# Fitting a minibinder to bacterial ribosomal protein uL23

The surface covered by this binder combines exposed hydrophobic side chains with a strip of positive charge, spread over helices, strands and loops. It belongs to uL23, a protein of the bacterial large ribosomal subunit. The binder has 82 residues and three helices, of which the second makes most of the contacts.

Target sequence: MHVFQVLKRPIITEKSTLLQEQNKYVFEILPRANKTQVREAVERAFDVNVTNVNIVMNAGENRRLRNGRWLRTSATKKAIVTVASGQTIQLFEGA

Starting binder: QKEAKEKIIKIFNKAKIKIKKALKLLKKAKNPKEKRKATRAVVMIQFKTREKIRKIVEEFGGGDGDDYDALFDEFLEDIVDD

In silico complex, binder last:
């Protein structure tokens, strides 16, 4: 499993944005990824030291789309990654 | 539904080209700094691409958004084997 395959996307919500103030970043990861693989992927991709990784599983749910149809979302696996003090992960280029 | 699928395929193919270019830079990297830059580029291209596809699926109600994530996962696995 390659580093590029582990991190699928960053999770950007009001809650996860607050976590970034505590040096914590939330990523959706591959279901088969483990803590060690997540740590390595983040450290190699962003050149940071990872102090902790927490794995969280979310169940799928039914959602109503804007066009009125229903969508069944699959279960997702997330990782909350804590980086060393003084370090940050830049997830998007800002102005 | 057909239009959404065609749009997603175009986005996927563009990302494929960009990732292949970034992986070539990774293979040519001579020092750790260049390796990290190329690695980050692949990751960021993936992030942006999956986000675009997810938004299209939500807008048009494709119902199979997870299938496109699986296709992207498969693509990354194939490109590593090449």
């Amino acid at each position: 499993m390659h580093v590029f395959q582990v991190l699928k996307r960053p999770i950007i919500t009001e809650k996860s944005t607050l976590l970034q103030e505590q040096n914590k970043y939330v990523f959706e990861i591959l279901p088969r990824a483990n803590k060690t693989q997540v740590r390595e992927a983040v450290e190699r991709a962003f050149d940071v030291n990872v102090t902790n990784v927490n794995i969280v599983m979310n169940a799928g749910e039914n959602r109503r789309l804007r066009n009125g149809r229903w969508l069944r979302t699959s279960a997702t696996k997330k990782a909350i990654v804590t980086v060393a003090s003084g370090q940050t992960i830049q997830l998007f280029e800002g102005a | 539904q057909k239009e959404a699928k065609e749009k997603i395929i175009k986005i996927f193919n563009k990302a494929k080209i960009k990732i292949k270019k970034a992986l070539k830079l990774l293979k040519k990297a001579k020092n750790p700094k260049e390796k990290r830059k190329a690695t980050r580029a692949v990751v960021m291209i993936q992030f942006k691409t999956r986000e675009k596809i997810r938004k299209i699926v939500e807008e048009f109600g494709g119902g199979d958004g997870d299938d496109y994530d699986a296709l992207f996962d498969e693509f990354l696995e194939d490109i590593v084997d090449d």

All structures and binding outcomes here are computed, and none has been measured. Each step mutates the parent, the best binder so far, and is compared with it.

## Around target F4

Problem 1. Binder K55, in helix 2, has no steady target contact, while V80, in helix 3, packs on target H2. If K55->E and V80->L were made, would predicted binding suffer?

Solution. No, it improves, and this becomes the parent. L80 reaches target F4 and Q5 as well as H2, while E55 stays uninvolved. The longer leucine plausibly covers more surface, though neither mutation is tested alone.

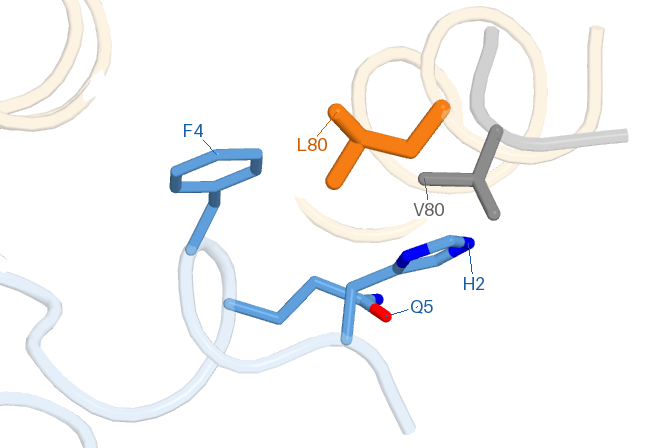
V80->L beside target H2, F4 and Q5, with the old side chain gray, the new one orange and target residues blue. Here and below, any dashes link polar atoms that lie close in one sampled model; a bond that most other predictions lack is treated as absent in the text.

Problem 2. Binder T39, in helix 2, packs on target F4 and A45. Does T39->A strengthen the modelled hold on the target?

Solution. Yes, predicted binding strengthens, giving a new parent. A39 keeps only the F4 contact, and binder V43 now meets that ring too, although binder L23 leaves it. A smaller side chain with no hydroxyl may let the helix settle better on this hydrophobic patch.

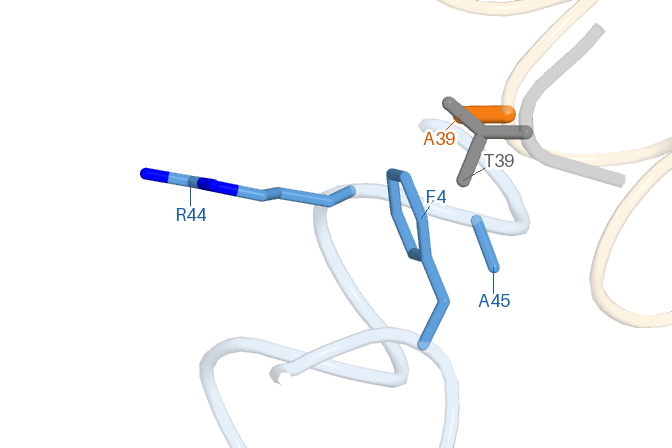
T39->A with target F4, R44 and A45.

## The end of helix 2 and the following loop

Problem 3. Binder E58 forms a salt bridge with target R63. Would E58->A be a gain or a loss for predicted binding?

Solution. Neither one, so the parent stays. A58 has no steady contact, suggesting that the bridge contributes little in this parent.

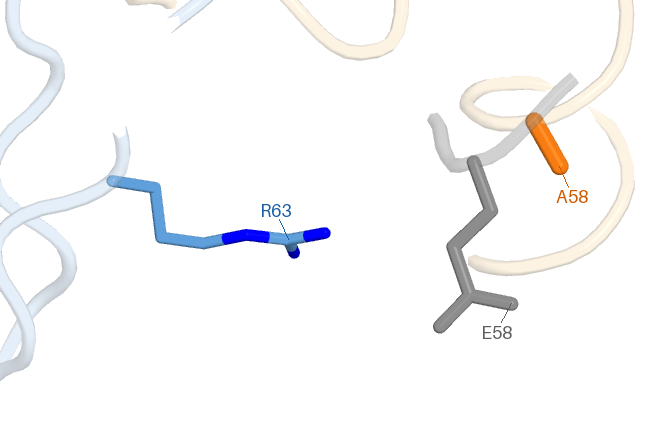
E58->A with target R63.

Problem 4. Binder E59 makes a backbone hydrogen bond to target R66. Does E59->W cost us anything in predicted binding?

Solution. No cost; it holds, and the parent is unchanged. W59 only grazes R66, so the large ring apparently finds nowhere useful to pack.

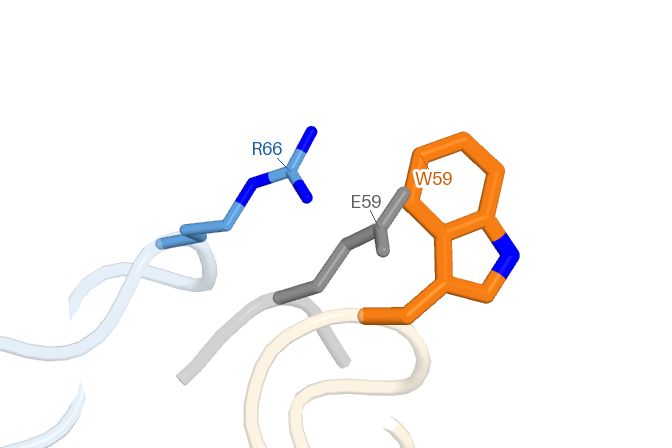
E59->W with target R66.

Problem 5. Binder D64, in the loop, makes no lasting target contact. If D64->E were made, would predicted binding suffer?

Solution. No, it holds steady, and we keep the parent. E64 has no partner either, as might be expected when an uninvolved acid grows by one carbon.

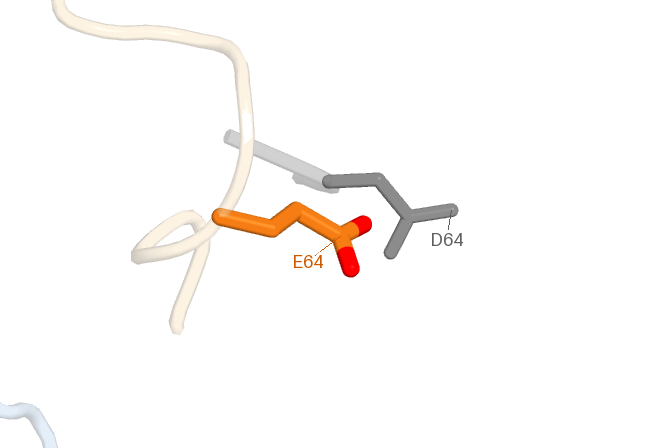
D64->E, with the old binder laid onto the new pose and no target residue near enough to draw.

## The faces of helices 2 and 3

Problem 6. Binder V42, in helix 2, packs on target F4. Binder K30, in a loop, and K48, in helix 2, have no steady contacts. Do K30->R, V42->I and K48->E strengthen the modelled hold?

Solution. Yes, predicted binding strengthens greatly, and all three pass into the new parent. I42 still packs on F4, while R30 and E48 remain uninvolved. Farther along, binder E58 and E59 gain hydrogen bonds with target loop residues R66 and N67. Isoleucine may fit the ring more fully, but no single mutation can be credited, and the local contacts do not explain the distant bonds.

=======

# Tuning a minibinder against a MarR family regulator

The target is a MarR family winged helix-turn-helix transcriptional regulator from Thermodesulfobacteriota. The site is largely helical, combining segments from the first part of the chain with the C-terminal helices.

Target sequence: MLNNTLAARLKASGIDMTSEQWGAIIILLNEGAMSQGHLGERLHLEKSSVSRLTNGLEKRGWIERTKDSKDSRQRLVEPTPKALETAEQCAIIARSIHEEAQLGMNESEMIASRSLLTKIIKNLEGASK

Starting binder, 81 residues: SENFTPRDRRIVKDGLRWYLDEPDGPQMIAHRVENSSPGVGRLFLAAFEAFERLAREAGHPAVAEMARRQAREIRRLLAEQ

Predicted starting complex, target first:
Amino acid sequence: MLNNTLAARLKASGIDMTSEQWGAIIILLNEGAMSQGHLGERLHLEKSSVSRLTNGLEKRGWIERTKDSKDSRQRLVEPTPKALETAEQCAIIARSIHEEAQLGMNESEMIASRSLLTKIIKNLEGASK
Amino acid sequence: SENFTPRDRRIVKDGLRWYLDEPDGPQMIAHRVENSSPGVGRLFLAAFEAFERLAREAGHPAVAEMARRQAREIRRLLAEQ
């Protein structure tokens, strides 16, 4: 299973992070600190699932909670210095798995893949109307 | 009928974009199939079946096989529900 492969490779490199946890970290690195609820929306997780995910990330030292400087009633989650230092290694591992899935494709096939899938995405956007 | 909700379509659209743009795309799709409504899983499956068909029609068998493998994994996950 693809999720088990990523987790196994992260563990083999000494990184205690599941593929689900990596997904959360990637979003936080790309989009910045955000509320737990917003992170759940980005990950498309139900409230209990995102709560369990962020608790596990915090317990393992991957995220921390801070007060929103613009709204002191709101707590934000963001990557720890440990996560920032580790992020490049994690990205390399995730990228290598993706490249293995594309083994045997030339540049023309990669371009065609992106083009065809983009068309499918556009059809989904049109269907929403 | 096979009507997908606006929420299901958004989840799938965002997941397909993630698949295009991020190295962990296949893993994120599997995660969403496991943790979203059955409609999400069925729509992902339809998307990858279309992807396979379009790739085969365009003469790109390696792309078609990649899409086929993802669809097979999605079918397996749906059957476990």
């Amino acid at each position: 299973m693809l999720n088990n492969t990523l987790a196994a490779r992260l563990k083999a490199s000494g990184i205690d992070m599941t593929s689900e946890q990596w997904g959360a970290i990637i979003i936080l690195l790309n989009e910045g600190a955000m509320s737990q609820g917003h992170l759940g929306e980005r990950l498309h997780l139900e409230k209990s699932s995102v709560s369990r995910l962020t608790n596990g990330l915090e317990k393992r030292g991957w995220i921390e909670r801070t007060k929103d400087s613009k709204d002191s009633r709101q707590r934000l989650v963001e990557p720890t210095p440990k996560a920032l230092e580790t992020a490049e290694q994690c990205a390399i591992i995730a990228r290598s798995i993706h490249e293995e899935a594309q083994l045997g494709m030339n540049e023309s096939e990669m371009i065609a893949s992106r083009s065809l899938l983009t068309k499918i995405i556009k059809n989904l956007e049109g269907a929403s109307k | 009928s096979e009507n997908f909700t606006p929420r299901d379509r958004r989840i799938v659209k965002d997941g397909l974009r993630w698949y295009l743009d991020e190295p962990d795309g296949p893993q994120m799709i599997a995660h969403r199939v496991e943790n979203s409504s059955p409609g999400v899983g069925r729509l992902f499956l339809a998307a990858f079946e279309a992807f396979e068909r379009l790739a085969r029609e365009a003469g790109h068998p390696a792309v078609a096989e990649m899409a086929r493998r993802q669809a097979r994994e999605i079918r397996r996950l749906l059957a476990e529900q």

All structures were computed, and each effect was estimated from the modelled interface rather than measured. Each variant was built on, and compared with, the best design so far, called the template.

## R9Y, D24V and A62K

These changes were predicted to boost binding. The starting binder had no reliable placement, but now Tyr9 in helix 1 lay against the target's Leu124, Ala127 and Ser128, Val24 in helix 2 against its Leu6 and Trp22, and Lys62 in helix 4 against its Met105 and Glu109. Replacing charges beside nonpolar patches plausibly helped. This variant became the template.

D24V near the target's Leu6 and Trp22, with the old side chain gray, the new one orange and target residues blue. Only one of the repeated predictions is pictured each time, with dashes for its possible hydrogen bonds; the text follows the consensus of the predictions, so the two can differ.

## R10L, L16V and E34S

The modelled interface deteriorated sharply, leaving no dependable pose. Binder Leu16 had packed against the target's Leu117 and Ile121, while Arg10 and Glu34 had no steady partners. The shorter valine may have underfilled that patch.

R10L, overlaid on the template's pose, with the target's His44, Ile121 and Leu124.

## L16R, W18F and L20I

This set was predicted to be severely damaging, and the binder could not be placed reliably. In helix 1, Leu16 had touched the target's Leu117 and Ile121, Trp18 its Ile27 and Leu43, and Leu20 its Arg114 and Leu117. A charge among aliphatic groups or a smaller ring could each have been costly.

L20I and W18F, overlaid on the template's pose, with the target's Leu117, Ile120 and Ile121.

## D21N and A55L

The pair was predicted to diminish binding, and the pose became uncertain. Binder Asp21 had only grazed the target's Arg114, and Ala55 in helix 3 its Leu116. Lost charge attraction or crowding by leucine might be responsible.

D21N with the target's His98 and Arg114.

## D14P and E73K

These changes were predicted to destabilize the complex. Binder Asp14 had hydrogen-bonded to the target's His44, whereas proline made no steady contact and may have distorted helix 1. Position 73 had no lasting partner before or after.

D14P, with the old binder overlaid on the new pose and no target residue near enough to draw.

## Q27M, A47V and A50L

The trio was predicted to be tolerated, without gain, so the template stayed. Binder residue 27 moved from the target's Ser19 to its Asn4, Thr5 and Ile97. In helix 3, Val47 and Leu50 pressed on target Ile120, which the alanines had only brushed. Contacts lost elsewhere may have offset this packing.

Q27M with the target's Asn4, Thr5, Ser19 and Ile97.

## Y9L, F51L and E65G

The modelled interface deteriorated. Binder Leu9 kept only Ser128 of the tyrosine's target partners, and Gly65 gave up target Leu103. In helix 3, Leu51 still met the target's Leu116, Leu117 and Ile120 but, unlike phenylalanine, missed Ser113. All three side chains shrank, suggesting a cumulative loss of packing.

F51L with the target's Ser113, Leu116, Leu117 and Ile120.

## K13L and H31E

=======

What you need to do:
Using the records above, copy word for word the line with "# Tuning a minibinder", the line with "The target is", and every line between them.

Problem solution:
# Tuning a minibinder against a MarR family regulator

The target is a MarR family winged helix-turn-helix transcriptional regulator from Thermodesulfobacteriota. The site is largely helical, combining segments from the first part of the chain with the C-terminal helices.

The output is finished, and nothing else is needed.